C’est donc sereinement que le quartet étasunien se dirige vers le studio Hangar de Sacramento pour enregistrer son album éponyme en avril 2011, bénéficiant de la participation de l'ingénieur Chris Woodhouse. Les voix exceptées, toutes les pistes sont enregistrées en direct.
Les premières impressions laissées par ce premier elpee reposent d’abord sur l’immédiateté, la spontanéité des mélodies renforcées d’une incroyable énergie, d’une joie de jouer et du pur délice inventif du songwriting. Une musique qui force le corps et le visage à s’exalter et frôle l’incandescence.
Les sons qui s’élèvent du morceau d’ouverture se revêtent très vite d’un jeu de guitare imbriqué et de rageuses mélodies vocales. "Romance" est un titre complet, un tourbillon radieux poignardé d’orgues sixties et d’une batterie percutante. Ensuite, « Future Crimes » (premier single de l’album), un rock classique et populaire merveilleusement interprété par Marie Timony. A la guitare et au chant. Et sa voix confère une dimension quasi épique à la composition initiale. Quant à "Glass Tambourine», il adopte une approche plus furtive, édifiant un crescendo puissant. Les harmonies douces cèdent progressivement l’espace musical à des sons tous azimuts et à une distorsion prégnante.

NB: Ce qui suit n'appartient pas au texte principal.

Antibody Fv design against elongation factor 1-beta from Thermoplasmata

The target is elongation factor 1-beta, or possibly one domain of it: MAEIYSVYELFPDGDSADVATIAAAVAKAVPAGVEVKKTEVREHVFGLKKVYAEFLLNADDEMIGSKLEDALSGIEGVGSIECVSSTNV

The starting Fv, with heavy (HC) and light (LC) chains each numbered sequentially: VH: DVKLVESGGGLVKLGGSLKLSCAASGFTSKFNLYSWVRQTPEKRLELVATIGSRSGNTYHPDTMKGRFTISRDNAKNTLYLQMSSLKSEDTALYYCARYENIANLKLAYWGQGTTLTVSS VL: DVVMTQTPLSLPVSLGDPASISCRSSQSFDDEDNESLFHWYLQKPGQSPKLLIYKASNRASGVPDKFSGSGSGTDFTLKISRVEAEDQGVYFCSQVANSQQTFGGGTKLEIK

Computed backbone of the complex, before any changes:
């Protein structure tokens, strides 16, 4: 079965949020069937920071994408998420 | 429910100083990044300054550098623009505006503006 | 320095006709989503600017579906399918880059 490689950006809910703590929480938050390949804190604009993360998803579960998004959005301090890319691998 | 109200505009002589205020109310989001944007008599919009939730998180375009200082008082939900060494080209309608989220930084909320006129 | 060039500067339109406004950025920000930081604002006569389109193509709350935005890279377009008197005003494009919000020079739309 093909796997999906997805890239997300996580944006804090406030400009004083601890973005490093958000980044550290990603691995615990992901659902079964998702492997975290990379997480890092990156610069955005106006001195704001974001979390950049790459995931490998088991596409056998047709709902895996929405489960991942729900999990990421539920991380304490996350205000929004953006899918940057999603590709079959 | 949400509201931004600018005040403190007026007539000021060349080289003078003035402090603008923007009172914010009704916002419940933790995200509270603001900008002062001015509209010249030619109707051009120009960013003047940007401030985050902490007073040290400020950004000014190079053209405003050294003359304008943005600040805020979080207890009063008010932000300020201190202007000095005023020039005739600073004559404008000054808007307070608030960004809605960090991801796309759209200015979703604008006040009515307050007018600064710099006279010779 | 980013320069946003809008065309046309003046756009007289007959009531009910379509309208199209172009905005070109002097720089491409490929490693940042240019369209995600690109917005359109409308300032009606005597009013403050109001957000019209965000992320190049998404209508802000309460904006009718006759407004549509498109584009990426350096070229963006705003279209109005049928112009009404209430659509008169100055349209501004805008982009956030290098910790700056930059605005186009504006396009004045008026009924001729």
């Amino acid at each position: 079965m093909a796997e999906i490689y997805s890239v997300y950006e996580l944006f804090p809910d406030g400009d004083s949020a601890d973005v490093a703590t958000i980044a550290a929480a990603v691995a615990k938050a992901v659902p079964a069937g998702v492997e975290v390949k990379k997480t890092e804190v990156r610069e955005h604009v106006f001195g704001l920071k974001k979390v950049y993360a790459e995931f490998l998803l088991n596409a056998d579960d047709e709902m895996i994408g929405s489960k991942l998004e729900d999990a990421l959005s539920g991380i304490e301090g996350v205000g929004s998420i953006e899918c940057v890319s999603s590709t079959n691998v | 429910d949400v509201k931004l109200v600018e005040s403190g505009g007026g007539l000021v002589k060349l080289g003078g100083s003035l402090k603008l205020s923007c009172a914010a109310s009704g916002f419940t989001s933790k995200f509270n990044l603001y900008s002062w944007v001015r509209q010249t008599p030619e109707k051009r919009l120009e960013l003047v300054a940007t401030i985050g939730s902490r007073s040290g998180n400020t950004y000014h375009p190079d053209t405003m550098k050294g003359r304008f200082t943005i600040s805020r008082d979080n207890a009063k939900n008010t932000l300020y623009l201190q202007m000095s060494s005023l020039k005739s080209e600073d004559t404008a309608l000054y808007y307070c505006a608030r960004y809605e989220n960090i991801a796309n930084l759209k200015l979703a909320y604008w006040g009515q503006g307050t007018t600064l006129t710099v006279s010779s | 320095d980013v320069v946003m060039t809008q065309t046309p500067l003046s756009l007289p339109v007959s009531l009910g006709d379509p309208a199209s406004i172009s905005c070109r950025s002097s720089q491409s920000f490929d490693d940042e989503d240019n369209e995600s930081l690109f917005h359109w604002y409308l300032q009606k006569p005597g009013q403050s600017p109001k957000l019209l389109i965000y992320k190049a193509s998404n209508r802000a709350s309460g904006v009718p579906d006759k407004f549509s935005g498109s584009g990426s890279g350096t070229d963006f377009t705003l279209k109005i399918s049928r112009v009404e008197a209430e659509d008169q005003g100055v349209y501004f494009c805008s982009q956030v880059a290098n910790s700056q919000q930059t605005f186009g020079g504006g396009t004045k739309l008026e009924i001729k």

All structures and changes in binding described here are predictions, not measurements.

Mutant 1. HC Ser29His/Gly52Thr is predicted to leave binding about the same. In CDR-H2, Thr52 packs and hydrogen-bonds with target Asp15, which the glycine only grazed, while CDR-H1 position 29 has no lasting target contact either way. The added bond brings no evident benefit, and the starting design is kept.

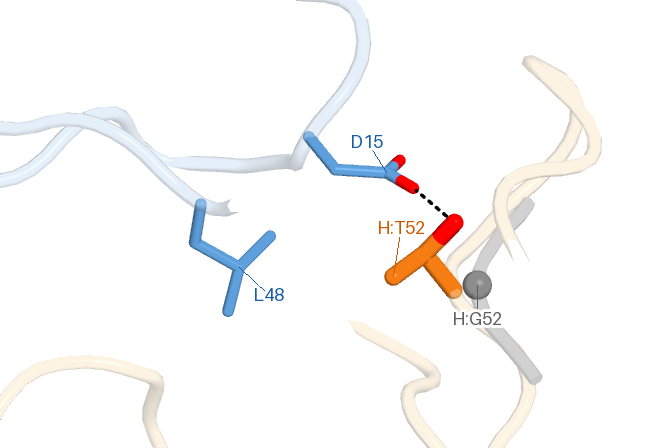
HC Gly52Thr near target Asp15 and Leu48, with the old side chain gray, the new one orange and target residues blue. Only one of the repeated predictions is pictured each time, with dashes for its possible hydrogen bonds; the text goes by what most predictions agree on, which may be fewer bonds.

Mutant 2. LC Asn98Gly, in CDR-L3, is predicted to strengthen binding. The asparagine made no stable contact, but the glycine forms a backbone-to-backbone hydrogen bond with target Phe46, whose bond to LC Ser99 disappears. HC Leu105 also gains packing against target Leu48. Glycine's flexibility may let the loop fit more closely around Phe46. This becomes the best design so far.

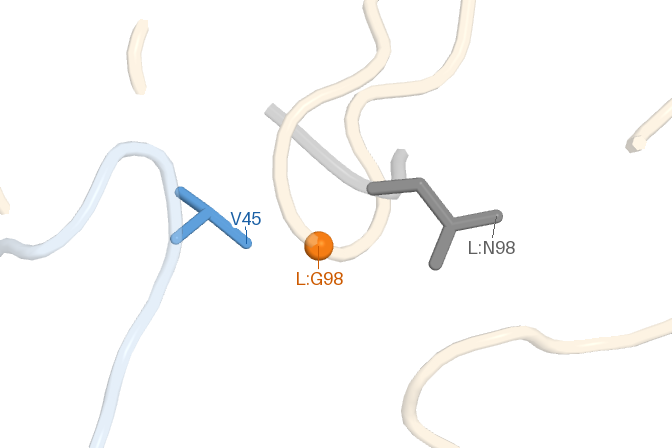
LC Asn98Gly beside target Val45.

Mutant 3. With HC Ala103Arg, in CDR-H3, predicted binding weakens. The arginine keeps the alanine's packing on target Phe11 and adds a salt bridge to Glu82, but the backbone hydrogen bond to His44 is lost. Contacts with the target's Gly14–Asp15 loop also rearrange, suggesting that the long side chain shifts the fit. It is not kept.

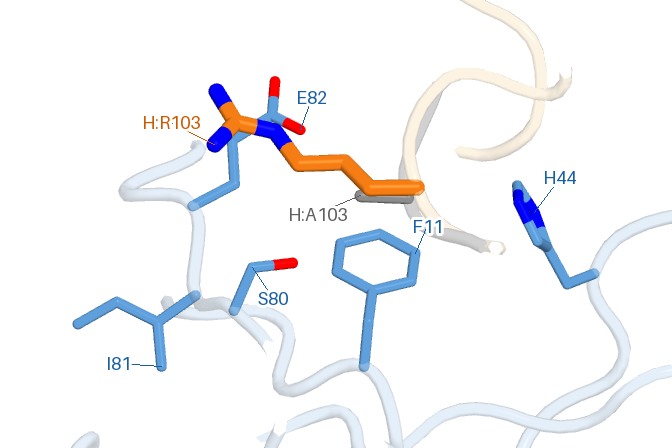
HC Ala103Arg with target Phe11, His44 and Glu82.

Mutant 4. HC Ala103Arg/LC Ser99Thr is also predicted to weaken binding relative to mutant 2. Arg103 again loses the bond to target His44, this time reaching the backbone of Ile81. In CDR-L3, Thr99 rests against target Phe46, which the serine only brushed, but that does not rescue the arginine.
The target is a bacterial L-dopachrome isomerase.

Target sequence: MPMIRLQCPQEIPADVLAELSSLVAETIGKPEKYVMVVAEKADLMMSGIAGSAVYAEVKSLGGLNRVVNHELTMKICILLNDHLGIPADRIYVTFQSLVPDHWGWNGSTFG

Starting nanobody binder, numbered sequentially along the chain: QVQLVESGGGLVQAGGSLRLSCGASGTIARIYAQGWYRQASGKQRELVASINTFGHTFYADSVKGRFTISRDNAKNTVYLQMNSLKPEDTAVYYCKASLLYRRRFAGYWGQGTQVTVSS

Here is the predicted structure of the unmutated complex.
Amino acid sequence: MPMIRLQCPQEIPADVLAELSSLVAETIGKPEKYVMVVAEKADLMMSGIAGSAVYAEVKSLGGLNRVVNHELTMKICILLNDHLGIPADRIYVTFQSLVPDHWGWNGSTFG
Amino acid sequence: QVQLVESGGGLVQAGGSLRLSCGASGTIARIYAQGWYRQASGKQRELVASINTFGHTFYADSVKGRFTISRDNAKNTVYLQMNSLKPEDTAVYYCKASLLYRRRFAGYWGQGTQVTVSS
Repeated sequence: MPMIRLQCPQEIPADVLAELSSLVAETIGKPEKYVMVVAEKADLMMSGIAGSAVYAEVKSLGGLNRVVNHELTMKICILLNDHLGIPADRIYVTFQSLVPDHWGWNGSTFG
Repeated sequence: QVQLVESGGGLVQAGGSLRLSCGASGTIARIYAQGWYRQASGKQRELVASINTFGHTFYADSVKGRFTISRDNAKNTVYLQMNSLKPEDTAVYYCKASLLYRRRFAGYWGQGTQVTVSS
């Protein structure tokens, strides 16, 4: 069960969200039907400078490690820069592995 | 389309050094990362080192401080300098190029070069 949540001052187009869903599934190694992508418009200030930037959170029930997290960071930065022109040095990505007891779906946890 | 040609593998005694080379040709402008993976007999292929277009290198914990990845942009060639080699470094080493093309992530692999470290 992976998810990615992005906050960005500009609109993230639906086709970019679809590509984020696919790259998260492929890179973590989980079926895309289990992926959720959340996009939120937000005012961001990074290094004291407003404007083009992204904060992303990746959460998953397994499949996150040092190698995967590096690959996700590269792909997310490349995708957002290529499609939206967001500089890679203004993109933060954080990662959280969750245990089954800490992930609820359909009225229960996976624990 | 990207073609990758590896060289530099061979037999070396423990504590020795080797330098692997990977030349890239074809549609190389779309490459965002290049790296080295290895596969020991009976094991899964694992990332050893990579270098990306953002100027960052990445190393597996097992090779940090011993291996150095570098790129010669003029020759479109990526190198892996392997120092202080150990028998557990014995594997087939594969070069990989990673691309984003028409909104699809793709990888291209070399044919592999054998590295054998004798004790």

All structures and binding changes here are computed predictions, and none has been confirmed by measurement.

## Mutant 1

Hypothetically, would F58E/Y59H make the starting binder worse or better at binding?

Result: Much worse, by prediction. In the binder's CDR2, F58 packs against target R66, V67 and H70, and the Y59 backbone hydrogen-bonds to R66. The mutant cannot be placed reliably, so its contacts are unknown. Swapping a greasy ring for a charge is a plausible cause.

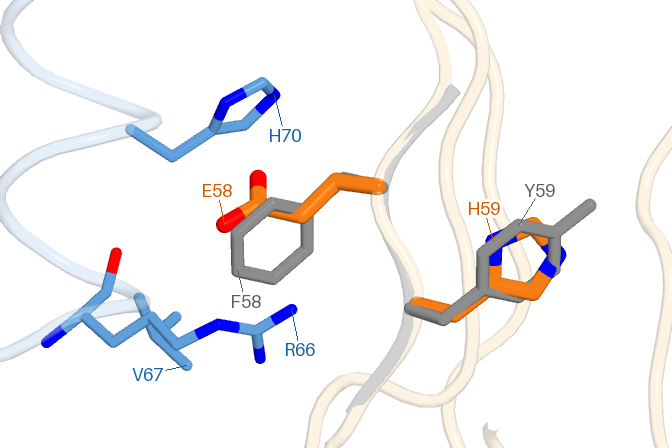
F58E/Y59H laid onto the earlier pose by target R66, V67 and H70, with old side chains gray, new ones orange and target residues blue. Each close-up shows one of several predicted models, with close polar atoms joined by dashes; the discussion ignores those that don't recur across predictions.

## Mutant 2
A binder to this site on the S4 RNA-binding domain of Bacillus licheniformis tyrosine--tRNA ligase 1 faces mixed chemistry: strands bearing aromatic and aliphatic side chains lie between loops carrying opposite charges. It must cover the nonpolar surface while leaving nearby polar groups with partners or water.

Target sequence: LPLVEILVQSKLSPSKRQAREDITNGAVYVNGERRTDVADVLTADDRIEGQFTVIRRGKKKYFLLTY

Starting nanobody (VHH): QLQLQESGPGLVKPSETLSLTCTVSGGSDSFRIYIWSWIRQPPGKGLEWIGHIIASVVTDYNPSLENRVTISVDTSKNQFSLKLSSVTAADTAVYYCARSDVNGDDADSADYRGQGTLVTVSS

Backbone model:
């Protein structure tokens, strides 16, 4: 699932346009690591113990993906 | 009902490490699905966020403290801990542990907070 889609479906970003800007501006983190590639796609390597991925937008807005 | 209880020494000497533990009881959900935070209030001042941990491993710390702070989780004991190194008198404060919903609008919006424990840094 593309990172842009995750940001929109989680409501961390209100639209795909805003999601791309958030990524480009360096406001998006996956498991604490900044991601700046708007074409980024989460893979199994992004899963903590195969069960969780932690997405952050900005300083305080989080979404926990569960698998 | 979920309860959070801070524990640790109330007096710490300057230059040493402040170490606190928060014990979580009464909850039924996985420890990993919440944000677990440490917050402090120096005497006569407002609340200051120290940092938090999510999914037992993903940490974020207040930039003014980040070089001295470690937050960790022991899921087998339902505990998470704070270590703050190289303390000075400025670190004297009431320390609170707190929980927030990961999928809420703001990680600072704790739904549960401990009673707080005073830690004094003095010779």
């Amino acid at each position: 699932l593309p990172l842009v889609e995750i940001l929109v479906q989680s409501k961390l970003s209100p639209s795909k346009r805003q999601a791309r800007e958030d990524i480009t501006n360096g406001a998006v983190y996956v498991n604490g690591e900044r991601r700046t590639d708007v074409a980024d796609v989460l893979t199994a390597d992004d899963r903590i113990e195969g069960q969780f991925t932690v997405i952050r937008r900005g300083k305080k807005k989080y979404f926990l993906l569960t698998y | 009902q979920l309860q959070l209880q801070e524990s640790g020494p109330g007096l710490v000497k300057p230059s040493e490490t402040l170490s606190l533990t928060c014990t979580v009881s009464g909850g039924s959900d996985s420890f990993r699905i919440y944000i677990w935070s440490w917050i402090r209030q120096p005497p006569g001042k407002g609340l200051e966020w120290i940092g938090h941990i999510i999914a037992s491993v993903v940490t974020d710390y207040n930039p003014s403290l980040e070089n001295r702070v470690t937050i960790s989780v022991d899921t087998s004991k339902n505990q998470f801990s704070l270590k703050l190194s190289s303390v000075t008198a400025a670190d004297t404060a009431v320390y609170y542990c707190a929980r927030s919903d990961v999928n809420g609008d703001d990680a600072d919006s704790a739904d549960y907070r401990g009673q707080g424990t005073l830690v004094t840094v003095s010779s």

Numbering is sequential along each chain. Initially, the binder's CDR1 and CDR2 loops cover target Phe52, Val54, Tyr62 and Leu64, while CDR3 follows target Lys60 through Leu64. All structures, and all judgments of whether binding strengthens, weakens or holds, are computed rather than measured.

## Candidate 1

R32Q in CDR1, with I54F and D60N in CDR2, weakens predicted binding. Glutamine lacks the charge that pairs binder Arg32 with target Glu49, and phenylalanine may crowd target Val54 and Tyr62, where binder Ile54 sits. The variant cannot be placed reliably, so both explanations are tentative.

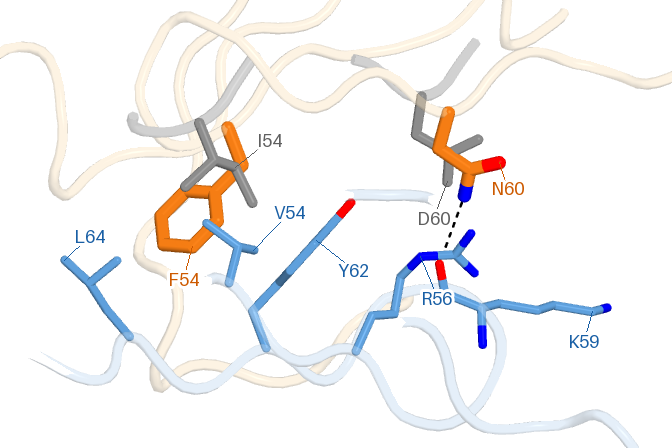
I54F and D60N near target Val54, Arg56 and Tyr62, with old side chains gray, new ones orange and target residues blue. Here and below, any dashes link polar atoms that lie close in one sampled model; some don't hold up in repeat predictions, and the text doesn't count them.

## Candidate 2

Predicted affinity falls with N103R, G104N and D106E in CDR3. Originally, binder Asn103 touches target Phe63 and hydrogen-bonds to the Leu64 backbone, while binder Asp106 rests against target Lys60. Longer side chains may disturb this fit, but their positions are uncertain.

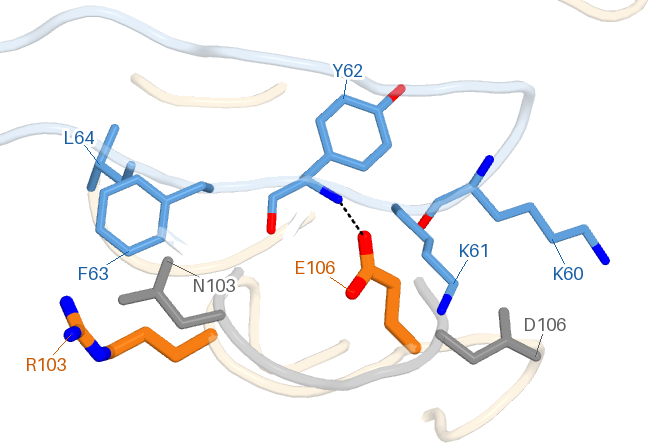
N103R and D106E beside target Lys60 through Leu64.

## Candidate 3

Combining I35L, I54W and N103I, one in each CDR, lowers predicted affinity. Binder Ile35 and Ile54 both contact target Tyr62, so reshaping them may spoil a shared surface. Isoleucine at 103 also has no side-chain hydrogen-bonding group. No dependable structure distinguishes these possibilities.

Un elpee qui s’écoute jusqu’à la fin et propose, à l’image des autres pistes, deux derniers titres de qualité. Tout d’abord, "Racehorse" et son groove furieux mené par Carrie Brownstein qui excite l'auditeur en murmurant ‘Je suis un cheval de course, oui, je suis un cheval de course, mettez votre lune sur moi !’ Et, franchement, qui déclinerait une aussi charmante invitation? Attisé par le piano de Cole et la batterie tonitruante de Weiss, ce final nous plonge dans les atmosphères sulfureuses d’un night-club miteux, bruyant et criard. Un tourbillon extatique qui ne peut ne pas séduire. Un dix titres qui s’achève par « Black Tiles ». Un ultime morceau aux guitares classiques décalées et aux vocaux subtils.
« Wild Flag », l’un des plus impressionnants albums punk-rock de l'année qui devrait certainement plaire aux mélomanes les plus exigeants.